A Moving Blog

Occasional celluloid musings from BarryG

Tuesday 5 July 2011

Mikado

There's much to laugh at, for good and bad reasons, in The Mikado, the first (1939) movie version of a Gilbert and Sullivan musical. The only totally negative feature is the stagey OTT make-up, visible proof that swatches of theatrical mascara and other facial paint look awful in close-ups. The gaudy costumes and lavish stage designs are more acceptably outre, as they suit the mock-Japanese setting and the Oscar-nominated Technicolor cinematography.


Although the movie was filmed at England's Pinewood studios and used many stars and choristers from the Savoy Theatre's D'Oyly Carte Company, it was a Hollywood co-production. To maximise its appeal to non-British audiences, it hired an American radio pop star (Kenny Baker) to take the role of wishy-washy Nanki-Poo, the Mikado's son and "second trombone", and an Australia-based D'Oyly Carte veteran (John Barclay) to giggle manically as the ludicrously logical Mikado.

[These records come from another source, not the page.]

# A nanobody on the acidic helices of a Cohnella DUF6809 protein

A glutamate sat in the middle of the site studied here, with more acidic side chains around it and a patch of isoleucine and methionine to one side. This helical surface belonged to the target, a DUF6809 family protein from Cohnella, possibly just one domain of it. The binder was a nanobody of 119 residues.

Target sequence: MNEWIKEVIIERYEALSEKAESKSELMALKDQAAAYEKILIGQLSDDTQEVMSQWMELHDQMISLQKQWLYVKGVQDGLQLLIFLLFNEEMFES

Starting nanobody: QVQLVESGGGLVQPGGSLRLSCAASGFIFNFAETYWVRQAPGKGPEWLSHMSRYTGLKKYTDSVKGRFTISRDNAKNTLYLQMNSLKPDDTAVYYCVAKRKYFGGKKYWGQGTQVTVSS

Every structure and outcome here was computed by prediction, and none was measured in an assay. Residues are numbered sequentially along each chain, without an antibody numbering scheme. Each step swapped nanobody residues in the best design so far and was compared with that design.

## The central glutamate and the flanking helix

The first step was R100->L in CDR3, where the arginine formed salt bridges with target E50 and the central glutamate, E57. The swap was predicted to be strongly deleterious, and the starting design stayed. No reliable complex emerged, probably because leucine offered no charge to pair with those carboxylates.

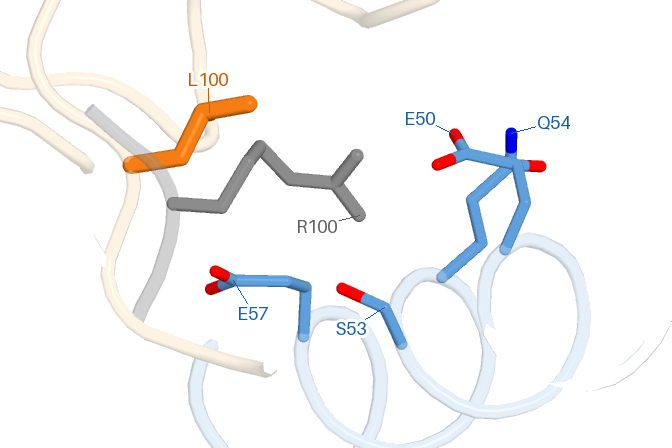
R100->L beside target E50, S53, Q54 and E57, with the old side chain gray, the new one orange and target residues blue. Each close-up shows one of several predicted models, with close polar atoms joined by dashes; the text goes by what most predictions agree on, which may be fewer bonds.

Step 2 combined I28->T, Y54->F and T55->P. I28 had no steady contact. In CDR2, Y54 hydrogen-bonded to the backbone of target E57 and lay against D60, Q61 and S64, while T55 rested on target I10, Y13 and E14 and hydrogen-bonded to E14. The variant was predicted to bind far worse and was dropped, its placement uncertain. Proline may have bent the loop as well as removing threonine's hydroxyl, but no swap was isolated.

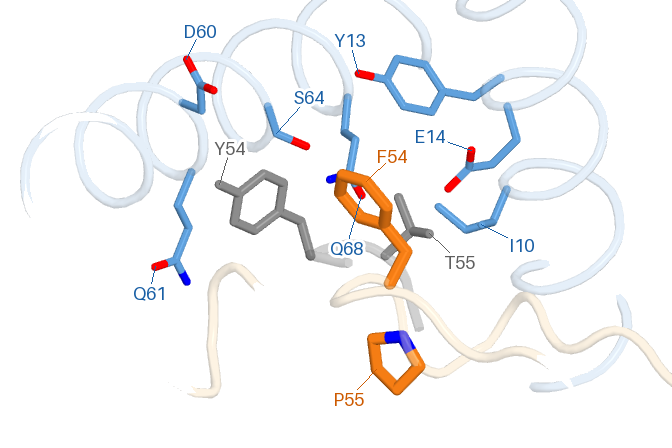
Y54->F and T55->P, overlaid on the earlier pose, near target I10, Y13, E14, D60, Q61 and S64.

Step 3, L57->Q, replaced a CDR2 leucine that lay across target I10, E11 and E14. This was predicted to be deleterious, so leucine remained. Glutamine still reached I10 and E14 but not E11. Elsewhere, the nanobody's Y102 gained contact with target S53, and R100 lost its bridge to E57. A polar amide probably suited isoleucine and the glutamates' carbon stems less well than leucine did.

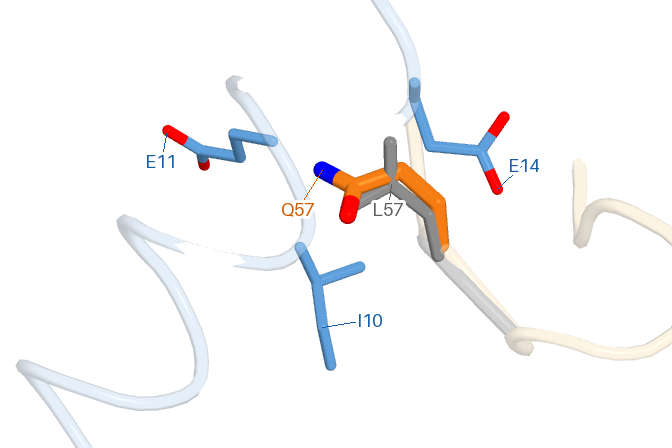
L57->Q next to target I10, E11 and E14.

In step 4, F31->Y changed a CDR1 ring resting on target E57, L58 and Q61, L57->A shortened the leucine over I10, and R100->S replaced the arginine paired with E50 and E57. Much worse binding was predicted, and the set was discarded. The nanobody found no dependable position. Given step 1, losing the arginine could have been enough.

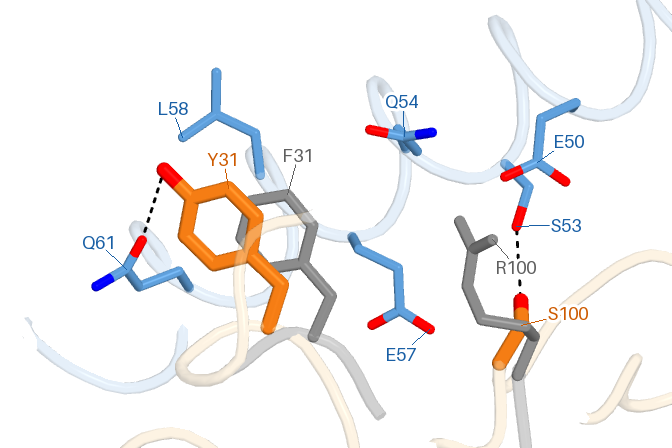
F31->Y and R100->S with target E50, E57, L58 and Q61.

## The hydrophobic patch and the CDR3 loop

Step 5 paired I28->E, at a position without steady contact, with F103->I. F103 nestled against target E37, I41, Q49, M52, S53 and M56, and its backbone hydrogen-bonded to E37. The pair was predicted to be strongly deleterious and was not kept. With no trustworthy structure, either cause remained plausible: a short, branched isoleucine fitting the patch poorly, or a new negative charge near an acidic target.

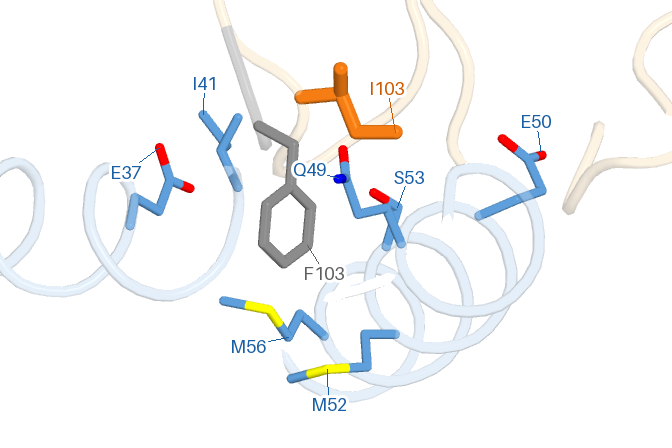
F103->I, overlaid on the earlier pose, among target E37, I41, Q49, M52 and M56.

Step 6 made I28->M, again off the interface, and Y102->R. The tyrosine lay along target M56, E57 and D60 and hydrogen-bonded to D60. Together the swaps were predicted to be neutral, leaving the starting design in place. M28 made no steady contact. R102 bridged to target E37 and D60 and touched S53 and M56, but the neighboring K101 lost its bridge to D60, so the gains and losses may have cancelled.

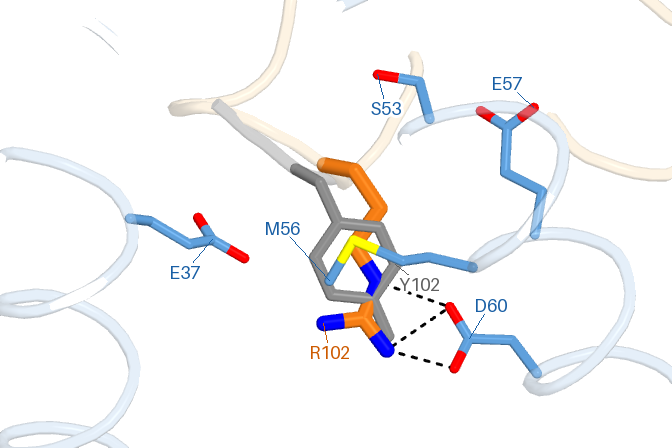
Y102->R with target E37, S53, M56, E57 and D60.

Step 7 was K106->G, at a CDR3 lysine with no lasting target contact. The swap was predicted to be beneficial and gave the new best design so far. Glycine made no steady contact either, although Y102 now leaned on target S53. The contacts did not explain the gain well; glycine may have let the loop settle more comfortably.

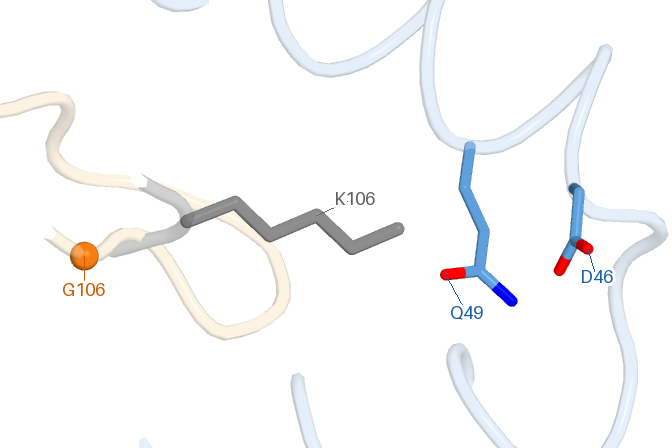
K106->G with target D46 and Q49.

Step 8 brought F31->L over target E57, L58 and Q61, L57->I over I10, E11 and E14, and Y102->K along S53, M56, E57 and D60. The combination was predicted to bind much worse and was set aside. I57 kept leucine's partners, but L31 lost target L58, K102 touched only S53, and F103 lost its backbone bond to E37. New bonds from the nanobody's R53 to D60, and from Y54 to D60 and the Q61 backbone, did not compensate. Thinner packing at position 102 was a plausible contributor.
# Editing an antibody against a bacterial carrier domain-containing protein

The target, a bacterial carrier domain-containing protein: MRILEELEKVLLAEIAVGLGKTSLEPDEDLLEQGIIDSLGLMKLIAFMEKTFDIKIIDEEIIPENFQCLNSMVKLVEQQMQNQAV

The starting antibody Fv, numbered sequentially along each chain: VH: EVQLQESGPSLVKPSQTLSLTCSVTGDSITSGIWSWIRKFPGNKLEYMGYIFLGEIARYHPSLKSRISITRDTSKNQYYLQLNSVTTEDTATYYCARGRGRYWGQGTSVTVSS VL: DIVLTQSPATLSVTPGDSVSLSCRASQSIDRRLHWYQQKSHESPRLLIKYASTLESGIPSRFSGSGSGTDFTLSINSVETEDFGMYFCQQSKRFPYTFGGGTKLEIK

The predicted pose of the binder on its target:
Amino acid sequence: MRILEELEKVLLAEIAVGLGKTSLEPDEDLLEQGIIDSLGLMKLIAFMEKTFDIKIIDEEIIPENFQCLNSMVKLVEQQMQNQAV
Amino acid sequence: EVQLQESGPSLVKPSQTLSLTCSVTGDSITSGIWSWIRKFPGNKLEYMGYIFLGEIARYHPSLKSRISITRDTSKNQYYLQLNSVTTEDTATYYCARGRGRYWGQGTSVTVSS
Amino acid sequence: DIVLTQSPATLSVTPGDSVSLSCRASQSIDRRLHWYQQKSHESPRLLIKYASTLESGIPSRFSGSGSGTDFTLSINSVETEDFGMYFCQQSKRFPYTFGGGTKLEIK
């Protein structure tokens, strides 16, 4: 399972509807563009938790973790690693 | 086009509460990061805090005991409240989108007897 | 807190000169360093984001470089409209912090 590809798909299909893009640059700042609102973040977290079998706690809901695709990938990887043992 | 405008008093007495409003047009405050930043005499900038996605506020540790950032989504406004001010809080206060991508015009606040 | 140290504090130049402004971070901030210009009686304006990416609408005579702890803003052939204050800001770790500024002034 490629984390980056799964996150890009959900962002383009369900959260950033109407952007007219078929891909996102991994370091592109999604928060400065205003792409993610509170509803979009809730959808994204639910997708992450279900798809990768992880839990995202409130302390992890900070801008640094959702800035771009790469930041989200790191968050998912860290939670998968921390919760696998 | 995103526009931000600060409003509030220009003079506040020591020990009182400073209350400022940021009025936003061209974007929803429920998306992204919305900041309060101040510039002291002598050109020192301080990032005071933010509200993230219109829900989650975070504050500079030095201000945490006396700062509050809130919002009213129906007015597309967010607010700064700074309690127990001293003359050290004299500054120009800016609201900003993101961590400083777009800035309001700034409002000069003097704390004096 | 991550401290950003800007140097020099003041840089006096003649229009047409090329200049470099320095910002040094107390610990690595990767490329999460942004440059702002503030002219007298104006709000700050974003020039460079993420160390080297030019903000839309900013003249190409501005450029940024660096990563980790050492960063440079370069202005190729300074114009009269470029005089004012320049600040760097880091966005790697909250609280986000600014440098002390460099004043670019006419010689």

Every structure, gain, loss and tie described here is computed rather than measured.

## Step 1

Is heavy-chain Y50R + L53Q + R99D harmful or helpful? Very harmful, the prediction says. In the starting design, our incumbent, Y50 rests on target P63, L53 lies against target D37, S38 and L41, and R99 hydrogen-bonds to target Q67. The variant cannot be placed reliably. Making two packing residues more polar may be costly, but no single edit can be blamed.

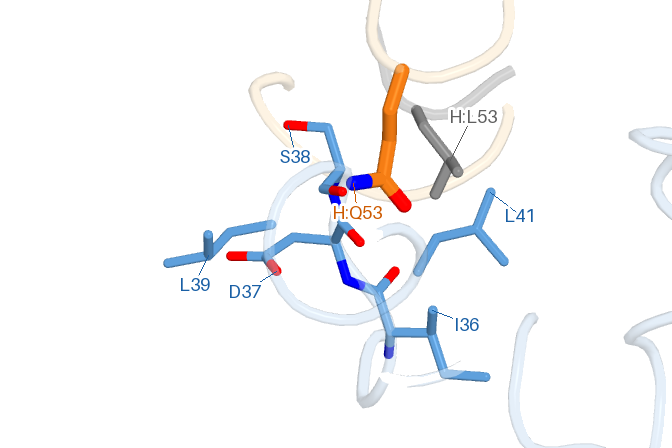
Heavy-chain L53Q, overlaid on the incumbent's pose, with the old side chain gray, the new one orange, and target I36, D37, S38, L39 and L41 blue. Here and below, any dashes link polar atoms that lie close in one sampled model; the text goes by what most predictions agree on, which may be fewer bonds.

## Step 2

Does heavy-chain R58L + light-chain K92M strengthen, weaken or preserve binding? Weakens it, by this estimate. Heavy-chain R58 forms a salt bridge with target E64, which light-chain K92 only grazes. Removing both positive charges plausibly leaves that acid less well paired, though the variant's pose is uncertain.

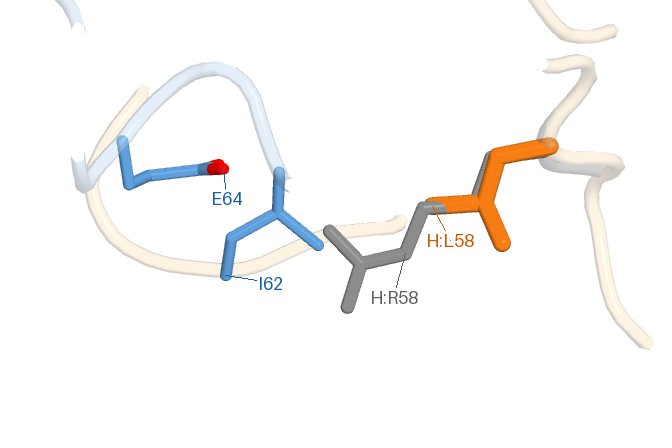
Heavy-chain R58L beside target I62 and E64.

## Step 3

A well-chosen Hollywood veteran talent took the director's chair. Trained as a violist and a composer, Victor Schertzinger had been Oscar-nominated for One Night of Love in 1934, and went on to make the first two Hope and Crosby Road movies. His last film, The Fleet's In, included four of his own songs, with lyrics by Johnny Mercer: Tangerine and I Remember You remain popular, explaining why the film's soundtrack (and sound recording) won Oscars in 1942. Schertzinger, at the age of 53, had died from a heart attack the previous October after completing the film (his 89th).

He worked with the then leading D'Oyly Carte stage director to add cinematic elements to a tradition-bound production that dared not stray too far from the beloved Gilbert's original 1885 staging. An explanatory prologue and a throng of extras were added, ornate costumes and sets were created, and various songs were cut (including two of baleful man-hungry Katisha's ballads). The Criterion DVD (published by its second-tier Janus division) includes one deleted scene: the Lord High Executioner's famous ditty about his "little list" of abhorred people, which included "nigger minstrels". In 1941, the producers hadn't seen the need to revise that, and also included a topical comic cut-away to an extra with a Hitlerian moustache.

English director Mike Leigh (whose Topsy Turvy focused on The Mikado and the G&S/D'Oyly Carte working relationships) provides an illuminating to-camera commentary in another DVD item. Similarly, two American academics comment in useful detail, their remarks amplified by short clips from the movie. As so often, Criterion's packet transforms a pleasant movie into a worthy cinema relic.